§ LISTED ENTRIES:
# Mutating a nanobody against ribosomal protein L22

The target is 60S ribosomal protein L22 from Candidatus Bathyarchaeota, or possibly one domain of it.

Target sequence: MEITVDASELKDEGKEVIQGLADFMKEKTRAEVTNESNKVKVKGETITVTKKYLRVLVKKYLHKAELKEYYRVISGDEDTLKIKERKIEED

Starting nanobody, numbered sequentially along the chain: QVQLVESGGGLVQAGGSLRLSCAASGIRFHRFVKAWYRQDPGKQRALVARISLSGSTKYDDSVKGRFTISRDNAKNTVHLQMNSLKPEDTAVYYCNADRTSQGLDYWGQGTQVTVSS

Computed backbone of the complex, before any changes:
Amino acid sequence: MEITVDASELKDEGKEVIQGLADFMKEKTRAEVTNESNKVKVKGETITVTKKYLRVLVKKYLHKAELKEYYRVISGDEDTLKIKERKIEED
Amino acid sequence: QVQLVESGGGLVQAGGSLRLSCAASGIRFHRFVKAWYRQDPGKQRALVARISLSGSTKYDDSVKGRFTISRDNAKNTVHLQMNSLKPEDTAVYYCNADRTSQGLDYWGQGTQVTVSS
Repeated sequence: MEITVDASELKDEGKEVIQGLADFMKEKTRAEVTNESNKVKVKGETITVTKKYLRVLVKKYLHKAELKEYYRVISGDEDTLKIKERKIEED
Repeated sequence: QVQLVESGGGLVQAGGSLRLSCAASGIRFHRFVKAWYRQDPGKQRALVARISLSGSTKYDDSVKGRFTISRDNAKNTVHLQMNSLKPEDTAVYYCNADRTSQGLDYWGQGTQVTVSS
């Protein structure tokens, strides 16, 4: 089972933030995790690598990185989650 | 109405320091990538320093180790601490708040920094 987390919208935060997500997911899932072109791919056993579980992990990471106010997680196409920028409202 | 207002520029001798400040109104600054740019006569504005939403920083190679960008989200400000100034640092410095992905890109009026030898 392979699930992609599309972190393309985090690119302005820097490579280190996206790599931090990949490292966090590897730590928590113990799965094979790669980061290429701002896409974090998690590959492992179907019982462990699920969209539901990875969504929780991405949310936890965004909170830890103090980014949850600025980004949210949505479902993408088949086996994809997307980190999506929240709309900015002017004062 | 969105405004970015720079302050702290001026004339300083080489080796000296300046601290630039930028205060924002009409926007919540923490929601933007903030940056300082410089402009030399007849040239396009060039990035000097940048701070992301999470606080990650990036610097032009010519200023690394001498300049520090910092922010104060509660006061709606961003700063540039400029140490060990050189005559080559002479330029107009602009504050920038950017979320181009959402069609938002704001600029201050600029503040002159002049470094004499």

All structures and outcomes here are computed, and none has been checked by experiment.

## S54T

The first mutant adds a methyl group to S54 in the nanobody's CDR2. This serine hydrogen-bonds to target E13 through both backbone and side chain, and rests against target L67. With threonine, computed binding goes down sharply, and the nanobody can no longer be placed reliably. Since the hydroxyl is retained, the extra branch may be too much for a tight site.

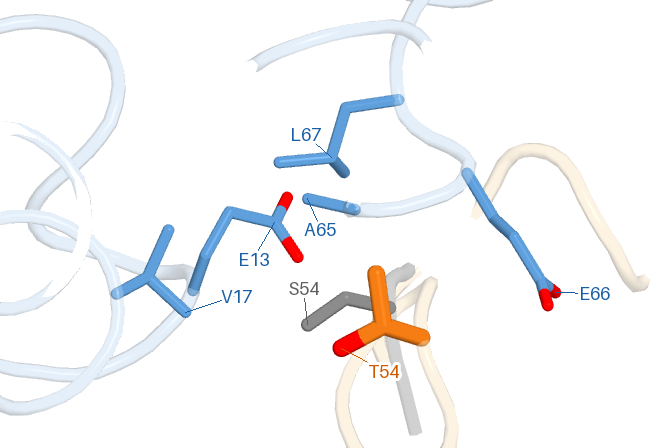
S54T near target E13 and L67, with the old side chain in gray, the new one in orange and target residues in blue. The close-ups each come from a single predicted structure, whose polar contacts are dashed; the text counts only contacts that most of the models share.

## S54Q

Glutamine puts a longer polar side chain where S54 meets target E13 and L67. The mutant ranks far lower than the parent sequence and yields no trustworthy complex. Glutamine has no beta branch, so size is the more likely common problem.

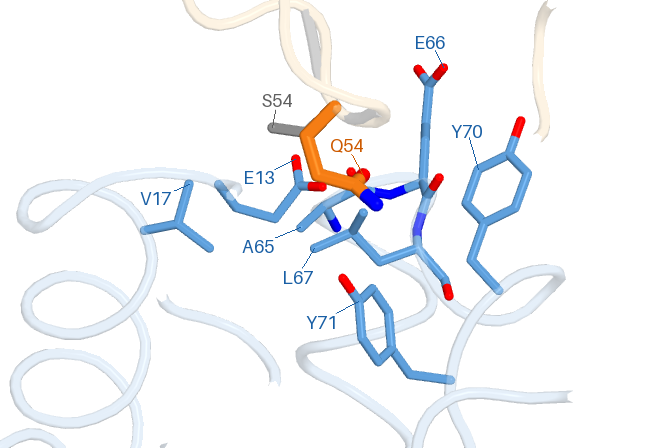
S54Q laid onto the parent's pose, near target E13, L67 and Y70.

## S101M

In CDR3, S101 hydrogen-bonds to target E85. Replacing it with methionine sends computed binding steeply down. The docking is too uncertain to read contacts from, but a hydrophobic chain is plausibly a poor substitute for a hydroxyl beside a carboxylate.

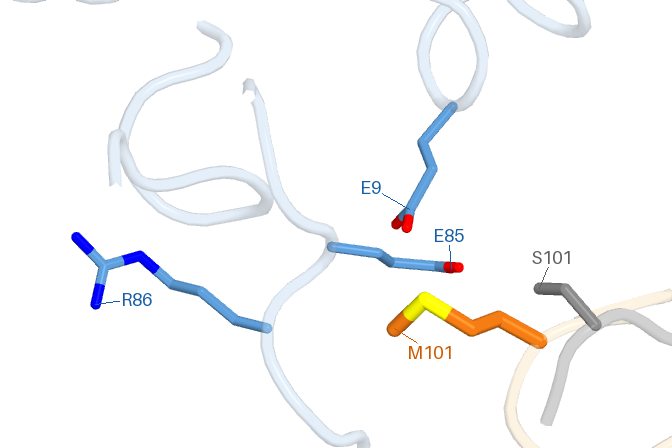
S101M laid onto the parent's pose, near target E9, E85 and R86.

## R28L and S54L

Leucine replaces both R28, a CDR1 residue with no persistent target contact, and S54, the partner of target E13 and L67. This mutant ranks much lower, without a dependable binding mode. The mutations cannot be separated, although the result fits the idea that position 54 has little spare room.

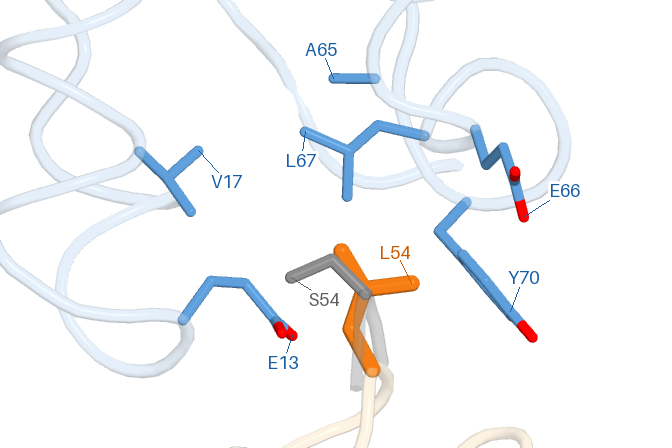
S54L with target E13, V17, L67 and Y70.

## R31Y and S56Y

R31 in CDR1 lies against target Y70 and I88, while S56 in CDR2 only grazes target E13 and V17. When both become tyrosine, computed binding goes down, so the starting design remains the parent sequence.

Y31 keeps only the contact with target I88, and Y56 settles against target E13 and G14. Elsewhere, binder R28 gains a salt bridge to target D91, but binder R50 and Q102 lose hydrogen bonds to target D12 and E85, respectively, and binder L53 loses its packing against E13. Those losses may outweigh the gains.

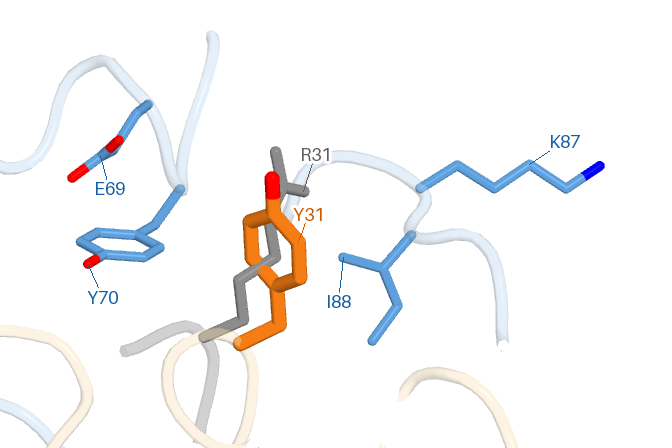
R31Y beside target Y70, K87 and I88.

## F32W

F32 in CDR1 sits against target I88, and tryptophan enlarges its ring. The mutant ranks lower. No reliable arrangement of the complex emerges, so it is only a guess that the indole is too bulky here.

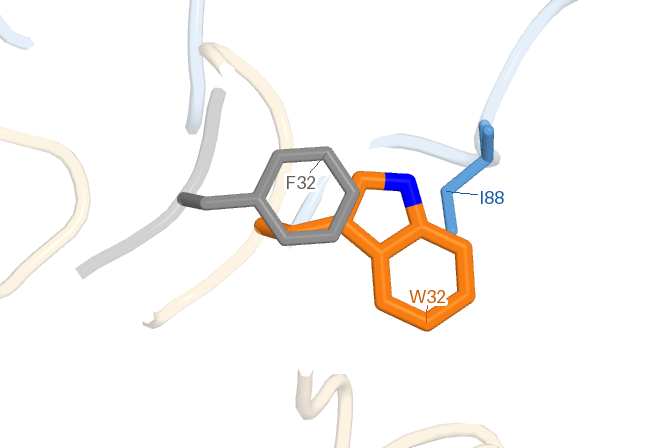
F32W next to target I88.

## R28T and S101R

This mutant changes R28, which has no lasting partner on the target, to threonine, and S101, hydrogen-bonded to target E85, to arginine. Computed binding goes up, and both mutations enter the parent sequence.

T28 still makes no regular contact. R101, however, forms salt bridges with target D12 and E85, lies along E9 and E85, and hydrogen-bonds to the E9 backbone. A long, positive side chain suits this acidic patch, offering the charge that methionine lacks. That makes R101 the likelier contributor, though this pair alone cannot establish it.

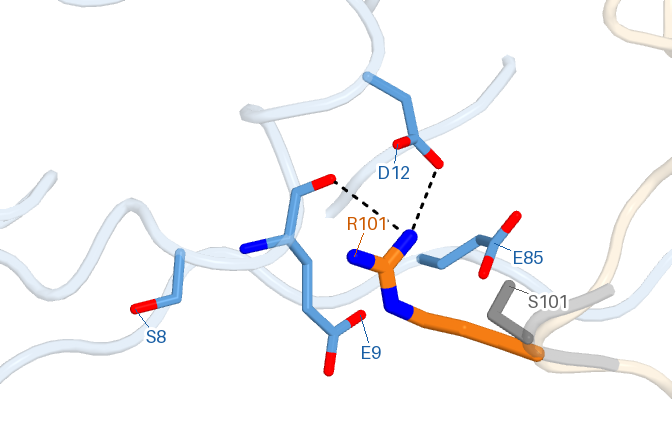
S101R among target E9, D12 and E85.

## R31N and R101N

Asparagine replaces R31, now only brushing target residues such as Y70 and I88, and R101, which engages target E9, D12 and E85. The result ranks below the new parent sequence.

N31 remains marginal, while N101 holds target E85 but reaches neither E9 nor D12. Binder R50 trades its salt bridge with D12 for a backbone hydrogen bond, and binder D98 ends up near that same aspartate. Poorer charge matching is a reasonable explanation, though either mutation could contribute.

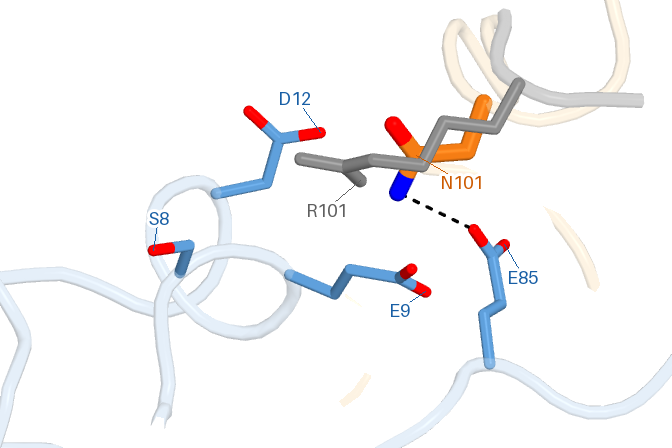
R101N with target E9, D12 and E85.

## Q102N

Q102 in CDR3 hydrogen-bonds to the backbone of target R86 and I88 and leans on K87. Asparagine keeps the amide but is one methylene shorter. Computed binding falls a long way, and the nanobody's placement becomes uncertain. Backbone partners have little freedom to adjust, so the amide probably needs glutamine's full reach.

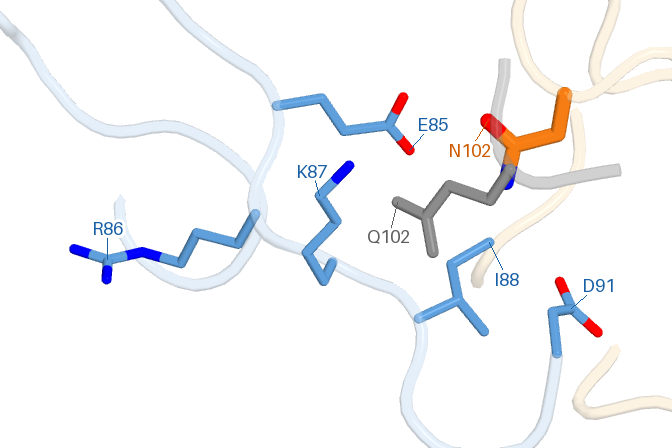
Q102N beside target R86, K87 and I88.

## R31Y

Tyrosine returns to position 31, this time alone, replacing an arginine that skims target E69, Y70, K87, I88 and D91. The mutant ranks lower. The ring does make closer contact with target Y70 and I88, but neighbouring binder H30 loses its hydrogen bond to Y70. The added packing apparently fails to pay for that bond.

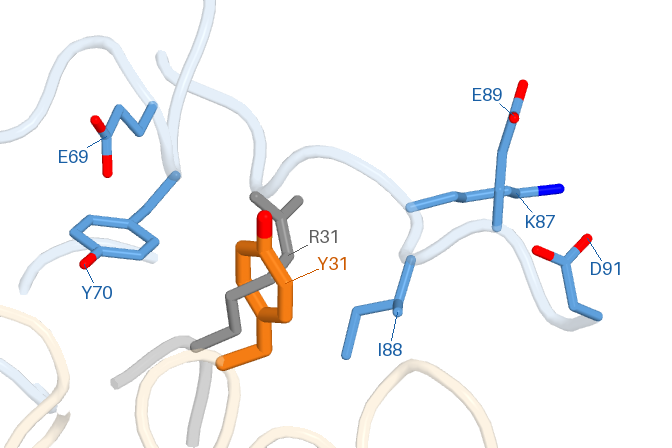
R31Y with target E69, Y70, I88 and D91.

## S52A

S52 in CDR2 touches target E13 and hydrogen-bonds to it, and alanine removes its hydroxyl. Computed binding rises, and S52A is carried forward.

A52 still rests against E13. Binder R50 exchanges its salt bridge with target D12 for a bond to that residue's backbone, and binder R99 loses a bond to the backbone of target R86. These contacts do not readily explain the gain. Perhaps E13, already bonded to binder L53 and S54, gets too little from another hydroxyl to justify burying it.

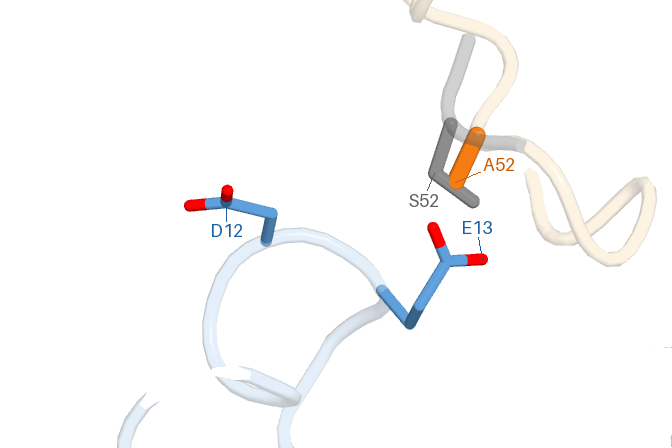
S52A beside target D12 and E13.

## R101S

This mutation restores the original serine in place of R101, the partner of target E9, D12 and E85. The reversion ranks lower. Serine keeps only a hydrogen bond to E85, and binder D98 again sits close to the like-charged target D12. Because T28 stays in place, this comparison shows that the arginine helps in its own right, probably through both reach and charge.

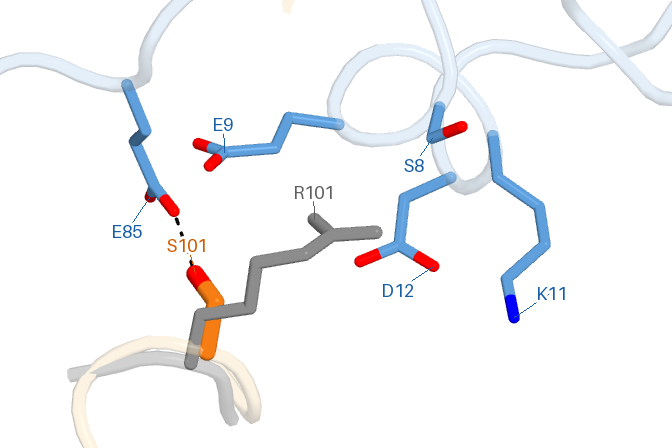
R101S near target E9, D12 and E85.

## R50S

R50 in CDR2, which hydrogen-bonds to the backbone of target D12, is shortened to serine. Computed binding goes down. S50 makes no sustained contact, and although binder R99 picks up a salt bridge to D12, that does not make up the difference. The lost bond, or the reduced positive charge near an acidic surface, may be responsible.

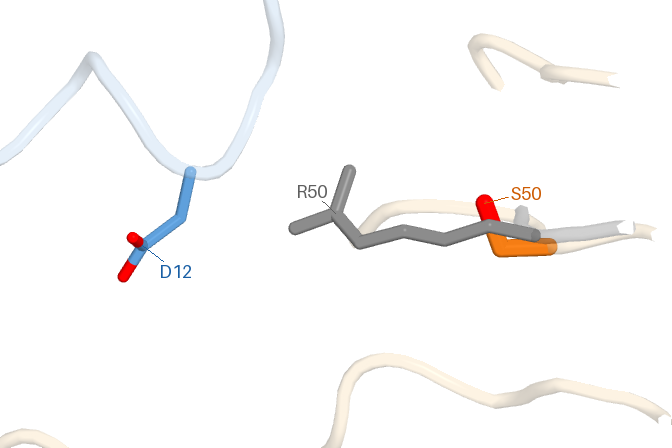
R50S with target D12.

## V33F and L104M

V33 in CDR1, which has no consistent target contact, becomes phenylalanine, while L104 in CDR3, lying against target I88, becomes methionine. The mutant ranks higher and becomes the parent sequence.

§ PROBLEM:
Print nothing but the lines above starting with the line that contains "In CDR3, S101" and going on through the line that contains "## R28L and S54L". Leave out the pictures.

§ TASK RESULT:
In CDR3, S101 hydrogen-bonds to target E85. Replacing it with methionine sends computed binding steeply down. The docking is too uncertain to read contacts from, but a hydrophobic chain is plausibly a poor substitute for a hydroxyl beside a carboxylate.

S101M laid onto the parent's pose, near target E9, E85 and R86.

## R28L and S54L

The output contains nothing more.